Stored entries:
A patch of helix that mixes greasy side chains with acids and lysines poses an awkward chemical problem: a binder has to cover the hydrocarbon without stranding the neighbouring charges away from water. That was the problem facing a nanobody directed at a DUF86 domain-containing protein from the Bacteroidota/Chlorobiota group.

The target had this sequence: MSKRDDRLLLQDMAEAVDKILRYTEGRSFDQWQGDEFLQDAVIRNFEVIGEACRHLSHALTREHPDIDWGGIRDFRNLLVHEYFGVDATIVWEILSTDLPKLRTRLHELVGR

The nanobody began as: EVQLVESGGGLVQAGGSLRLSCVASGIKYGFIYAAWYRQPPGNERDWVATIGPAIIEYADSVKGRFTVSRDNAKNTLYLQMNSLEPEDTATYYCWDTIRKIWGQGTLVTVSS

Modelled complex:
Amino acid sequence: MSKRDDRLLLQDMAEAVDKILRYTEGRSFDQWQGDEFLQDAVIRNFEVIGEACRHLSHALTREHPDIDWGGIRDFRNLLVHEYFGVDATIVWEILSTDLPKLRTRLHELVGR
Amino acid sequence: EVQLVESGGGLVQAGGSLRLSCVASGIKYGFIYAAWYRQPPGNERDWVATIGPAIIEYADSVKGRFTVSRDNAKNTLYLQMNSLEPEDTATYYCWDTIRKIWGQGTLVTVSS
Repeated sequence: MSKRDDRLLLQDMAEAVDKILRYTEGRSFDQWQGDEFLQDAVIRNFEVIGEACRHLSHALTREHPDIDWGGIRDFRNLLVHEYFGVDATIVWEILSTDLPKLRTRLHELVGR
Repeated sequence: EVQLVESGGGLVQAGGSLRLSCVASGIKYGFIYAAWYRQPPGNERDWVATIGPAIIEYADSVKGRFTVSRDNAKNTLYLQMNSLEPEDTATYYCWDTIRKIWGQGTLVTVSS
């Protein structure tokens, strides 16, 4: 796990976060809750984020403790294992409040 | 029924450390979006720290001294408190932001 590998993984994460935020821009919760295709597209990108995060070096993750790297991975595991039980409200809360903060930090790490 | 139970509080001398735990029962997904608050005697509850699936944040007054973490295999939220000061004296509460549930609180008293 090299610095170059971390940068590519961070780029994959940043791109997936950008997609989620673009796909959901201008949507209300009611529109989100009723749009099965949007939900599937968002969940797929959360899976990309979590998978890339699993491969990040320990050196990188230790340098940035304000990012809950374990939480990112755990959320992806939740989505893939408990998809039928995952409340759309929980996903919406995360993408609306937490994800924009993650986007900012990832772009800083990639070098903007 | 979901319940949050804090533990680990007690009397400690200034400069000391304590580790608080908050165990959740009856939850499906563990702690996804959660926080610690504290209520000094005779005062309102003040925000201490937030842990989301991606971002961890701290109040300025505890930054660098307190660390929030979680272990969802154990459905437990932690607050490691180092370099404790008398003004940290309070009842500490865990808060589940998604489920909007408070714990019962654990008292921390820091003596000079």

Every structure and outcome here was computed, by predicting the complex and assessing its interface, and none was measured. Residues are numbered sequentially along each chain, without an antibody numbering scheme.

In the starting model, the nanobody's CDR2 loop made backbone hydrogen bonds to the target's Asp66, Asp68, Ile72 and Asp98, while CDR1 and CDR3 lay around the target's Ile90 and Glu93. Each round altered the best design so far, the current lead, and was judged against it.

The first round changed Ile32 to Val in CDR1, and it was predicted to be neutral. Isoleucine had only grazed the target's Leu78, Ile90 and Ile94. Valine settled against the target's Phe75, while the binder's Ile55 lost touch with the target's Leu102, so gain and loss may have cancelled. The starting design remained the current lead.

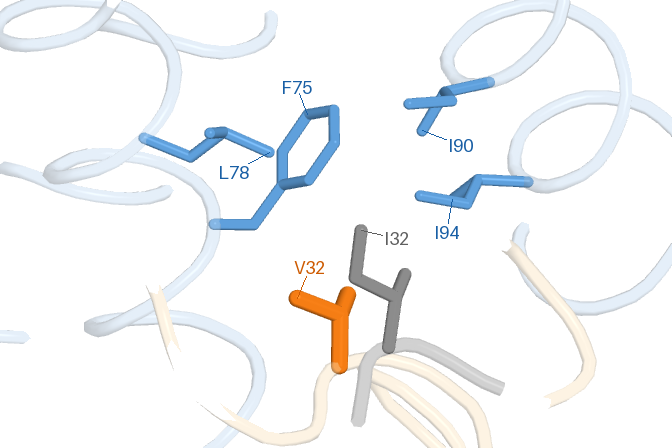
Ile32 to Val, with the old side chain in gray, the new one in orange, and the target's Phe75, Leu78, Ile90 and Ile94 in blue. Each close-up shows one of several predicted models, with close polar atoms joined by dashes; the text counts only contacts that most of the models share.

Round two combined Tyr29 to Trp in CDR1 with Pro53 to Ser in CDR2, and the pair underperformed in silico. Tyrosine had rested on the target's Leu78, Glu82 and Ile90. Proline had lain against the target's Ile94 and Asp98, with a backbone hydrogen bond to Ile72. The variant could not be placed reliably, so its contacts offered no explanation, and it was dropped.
==
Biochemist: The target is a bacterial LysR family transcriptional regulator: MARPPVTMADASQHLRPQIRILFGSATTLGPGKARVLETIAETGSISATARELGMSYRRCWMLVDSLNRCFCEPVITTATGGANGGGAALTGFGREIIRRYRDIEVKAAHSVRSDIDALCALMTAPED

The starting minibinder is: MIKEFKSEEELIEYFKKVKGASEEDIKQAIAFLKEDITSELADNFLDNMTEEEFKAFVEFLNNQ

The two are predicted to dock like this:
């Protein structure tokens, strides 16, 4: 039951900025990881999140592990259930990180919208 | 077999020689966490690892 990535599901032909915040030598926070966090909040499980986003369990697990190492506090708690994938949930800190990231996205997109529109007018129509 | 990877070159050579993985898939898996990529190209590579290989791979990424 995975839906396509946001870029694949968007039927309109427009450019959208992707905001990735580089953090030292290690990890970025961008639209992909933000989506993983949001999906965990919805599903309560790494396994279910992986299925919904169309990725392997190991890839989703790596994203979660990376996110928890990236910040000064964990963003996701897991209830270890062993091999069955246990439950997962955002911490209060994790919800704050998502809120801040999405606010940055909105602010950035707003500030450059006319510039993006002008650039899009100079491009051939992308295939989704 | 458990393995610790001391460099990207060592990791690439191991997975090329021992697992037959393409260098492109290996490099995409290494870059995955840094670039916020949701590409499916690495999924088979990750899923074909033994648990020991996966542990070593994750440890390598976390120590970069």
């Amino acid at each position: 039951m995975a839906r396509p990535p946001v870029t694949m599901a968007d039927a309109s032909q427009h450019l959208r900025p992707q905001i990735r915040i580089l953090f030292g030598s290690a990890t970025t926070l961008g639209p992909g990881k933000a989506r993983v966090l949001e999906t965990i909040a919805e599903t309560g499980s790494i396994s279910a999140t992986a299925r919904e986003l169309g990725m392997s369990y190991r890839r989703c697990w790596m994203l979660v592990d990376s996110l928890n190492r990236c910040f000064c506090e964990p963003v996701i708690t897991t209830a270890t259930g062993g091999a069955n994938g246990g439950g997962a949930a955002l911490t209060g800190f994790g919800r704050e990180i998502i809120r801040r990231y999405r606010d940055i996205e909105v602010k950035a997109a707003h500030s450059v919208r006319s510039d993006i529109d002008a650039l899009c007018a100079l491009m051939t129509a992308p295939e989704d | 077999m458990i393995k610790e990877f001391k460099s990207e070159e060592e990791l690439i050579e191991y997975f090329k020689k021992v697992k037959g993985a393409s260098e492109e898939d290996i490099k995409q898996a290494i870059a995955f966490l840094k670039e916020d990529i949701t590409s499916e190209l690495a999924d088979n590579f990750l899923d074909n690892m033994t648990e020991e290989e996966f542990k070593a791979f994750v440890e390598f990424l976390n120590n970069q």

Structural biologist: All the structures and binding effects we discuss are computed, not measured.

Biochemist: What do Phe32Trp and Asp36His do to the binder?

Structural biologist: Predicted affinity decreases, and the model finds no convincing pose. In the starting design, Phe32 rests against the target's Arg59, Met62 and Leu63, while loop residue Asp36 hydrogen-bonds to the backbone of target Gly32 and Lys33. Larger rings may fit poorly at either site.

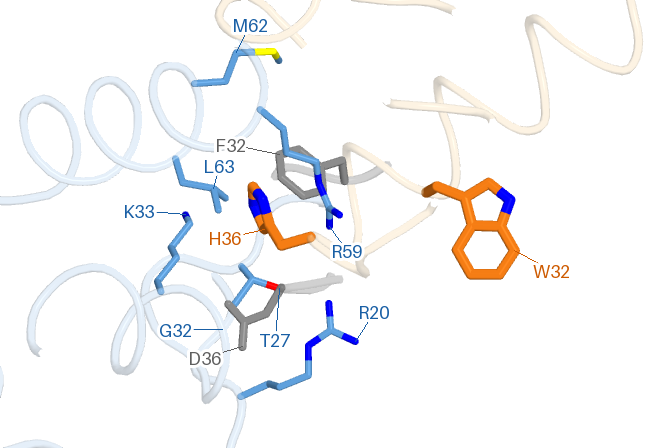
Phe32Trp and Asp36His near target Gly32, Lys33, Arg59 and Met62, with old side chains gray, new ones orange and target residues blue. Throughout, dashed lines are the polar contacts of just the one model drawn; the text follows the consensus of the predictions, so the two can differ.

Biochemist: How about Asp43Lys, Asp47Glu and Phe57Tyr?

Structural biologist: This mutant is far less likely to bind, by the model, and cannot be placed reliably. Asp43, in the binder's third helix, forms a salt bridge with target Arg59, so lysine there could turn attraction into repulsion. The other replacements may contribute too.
--
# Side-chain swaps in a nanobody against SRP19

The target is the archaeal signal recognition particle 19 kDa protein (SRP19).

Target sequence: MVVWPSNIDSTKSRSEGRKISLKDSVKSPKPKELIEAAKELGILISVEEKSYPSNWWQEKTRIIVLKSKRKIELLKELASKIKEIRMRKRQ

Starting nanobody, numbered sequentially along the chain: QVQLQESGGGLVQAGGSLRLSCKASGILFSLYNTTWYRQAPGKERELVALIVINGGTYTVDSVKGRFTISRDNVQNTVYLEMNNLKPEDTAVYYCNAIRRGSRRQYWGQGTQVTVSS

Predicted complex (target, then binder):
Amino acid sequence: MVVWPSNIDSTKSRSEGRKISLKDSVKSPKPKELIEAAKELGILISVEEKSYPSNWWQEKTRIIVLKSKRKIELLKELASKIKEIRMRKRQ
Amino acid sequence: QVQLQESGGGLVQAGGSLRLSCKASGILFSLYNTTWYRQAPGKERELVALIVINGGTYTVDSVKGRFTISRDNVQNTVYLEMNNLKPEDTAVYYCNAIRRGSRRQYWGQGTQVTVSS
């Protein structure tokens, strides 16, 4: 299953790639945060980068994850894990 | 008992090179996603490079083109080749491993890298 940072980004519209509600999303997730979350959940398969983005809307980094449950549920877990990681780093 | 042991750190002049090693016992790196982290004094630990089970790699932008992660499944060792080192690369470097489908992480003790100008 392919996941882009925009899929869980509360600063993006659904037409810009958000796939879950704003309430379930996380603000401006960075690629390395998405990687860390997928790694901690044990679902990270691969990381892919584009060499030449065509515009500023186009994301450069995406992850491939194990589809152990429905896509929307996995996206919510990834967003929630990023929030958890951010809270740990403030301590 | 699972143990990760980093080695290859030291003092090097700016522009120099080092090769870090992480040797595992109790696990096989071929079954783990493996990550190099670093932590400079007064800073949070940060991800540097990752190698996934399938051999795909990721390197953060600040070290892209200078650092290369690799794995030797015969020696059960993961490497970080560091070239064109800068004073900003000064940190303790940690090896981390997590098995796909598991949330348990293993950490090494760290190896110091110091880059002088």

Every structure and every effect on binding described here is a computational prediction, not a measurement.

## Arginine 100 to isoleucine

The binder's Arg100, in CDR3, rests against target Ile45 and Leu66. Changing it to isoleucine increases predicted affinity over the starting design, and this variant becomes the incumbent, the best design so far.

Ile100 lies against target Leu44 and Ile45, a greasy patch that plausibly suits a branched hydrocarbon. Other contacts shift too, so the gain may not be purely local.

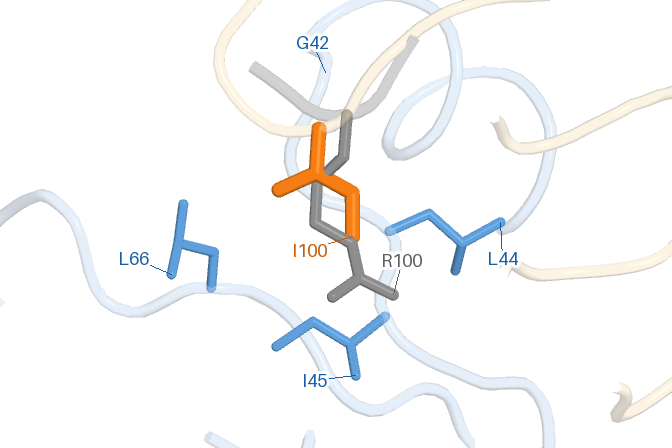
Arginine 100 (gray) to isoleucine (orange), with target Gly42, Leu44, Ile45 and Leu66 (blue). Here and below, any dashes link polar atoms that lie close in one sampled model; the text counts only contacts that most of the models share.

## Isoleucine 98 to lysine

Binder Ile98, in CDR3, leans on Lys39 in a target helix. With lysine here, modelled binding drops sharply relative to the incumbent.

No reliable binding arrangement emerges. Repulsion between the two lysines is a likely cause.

What is required: Note every line of the records that holds the word "lysines", and copy it.

Problem solution:
A patch of helix that mixes greasy side chains with acids and lysines poses an awkward chemical problem: a binder has to cover the hydrocarbon without stranding the neighbouring charges away from water. That was the problem facing a nanobody directed at a DUF86 domain-containing protein from the Bacteroidota/Chlorobiota group.
No reliable binding arrangement emerges. Repulsion between the two lysines is a likely cause.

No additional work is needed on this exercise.